I need help getting started. Ive looked in the book and have no idea where to begin.
Hint: What do you think is the pressure of the air in the tank?
just guessing but normal atmospheric pressure
PV=nRT ideal gas law is the only thing i got n R T will stay constant i believe so that leaves me with PV so PV of initial vs. PV of final... maybe
To solve this problem, you can use the concept of hydrostatic pressure. The pressure at any point in a fluid is determined by the weight of the fluid column above it.

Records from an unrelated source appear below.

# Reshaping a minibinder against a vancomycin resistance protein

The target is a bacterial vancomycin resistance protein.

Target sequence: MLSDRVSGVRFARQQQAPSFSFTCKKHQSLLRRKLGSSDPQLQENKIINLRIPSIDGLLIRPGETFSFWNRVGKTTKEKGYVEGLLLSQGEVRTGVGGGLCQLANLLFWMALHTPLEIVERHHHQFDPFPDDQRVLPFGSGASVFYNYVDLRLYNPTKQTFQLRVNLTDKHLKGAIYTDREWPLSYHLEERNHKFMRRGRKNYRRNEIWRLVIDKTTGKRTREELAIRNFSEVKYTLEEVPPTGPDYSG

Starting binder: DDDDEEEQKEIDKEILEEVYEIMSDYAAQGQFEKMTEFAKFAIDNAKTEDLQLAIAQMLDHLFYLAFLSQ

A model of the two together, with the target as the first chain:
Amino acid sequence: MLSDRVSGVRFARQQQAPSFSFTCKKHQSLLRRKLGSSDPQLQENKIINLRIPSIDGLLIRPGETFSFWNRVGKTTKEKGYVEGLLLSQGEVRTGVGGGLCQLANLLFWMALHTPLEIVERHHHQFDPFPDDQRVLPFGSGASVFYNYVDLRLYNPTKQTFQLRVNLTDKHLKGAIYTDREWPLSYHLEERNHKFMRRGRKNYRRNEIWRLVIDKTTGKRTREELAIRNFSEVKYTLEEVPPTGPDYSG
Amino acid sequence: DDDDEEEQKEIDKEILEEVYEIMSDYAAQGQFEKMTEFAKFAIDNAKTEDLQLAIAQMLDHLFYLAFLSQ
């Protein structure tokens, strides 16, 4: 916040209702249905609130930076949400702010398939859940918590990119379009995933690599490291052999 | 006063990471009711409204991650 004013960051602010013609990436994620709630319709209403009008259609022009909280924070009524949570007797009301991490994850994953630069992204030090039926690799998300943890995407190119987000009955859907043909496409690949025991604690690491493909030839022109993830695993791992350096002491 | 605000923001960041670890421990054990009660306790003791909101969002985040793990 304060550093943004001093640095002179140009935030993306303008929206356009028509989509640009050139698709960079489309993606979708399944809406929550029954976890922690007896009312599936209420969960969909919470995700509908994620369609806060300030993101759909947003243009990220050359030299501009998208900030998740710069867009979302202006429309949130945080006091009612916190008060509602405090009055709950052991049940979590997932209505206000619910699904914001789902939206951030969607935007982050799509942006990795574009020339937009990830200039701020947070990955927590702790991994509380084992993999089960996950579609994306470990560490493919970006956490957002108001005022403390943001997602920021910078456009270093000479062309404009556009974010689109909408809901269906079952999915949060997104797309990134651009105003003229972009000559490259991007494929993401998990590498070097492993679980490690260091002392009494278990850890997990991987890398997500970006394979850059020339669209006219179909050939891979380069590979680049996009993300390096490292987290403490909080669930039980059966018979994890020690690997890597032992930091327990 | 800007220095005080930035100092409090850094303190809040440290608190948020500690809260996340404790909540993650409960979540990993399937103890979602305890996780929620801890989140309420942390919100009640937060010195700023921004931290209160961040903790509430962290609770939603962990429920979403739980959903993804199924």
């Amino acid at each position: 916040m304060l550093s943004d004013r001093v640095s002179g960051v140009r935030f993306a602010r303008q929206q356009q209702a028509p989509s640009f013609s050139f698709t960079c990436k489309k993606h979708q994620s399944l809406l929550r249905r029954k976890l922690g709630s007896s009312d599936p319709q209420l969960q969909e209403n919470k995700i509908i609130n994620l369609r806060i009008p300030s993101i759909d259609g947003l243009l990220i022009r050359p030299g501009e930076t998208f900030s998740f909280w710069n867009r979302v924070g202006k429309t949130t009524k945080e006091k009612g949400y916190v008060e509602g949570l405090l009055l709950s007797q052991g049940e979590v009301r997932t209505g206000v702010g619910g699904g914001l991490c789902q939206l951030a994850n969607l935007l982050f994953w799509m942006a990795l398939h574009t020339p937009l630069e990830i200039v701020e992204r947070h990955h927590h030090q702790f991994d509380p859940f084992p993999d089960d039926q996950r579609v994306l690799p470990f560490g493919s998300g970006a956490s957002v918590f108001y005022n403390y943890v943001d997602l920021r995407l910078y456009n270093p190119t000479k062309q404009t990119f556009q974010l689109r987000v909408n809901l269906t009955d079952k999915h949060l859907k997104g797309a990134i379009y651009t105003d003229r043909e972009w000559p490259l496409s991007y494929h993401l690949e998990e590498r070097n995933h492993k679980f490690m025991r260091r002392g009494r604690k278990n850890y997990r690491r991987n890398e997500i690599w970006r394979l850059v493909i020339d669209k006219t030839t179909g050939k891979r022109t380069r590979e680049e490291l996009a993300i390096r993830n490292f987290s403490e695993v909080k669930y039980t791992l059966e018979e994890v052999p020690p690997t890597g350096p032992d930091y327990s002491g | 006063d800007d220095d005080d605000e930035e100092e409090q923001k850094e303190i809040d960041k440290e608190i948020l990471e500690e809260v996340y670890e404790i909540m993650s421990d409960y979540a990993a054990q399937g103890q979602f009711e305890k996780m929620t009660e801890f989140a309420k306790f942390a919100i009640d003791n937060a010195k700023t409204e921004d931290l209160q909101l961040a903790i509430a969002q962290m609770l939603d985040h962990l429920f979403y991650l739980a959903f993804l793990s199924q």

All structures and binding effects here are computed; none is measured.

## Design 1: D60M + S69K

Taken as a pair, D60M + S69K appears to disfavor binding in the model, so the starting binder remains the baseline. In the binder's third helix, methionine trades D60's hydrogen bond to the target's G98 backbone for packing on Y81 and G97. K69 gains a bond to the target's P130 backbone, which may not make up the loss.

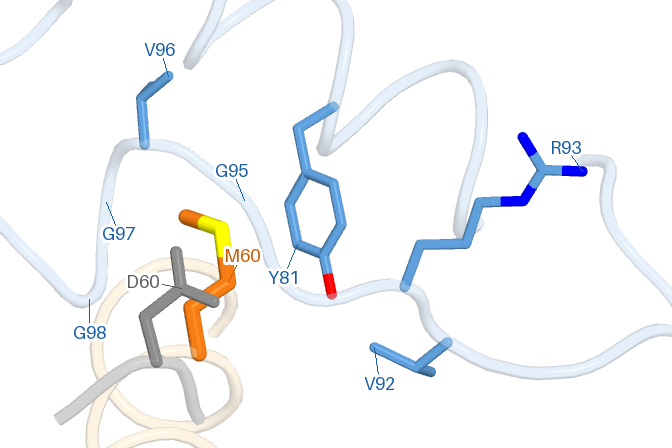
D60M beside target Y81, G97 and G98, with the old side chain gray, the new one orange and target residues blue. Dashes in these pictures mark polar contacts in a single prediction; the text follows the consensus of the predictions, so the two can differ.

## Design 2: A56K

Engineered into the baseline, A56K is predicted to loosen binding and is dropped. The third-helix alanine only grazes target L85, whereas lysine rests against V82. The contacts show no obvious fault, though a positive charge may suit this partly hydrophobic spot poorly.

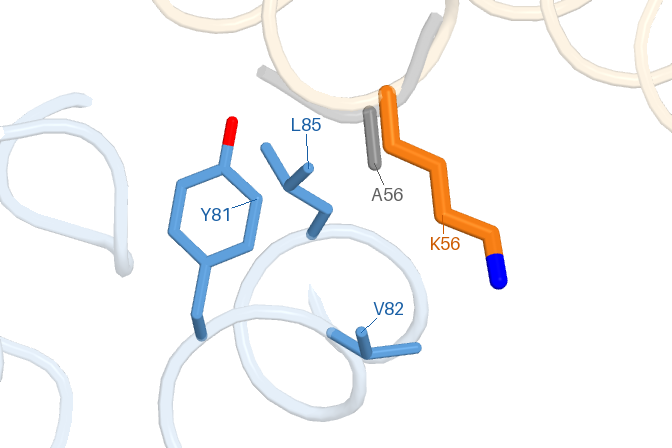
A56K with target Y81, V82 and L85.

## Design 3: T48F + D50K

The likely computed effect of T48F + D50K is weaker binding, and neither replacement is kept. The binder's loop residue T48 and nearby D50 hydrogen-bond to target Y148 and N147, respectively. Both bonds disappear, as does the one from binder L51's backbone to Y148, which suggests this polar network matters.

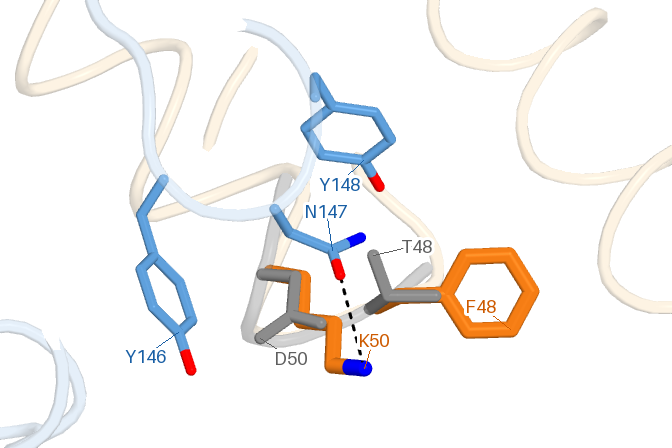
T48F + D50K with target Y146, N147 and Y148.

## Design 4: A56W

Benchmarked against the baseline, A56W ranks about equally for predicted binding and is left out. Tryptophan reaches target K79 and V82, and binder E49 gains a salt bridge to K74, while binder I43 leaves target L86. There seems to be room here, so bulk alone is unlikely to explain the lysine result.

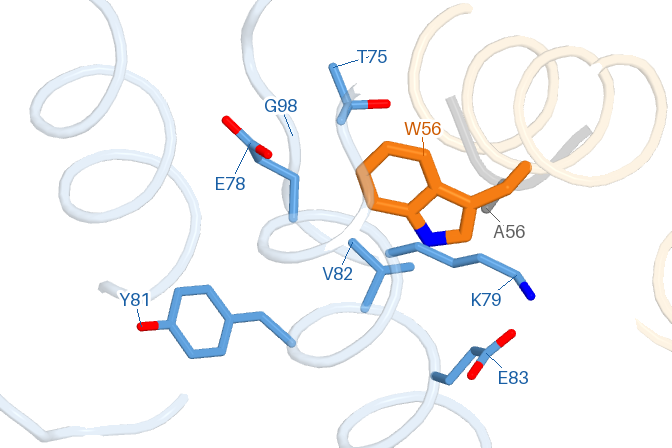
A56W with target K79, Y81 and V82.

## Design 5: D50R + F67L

First, let's define some variables:
- P_air: pressure of the air inside the tank
- P_water: pressure of the water column above the air in the tank
- P_atm: atmospheric pressure
Since the air is trapped inside the tank, P_air will remain constant throughout the descent. The pressure due to the water column can be calculated using the formula:
P_water = ρgh
Where:
- ρ is the density of water
- g is the acceleration due to gravity
- h is the height of the water column
In this case, h is the distance between the surface of the water in the tank and the surface of the lake, given as 38.0 m. The density of water, ρ, is approximately 1000 kg/m³, and the acceleration due to gravity, g, is approximately 9.8 m/s².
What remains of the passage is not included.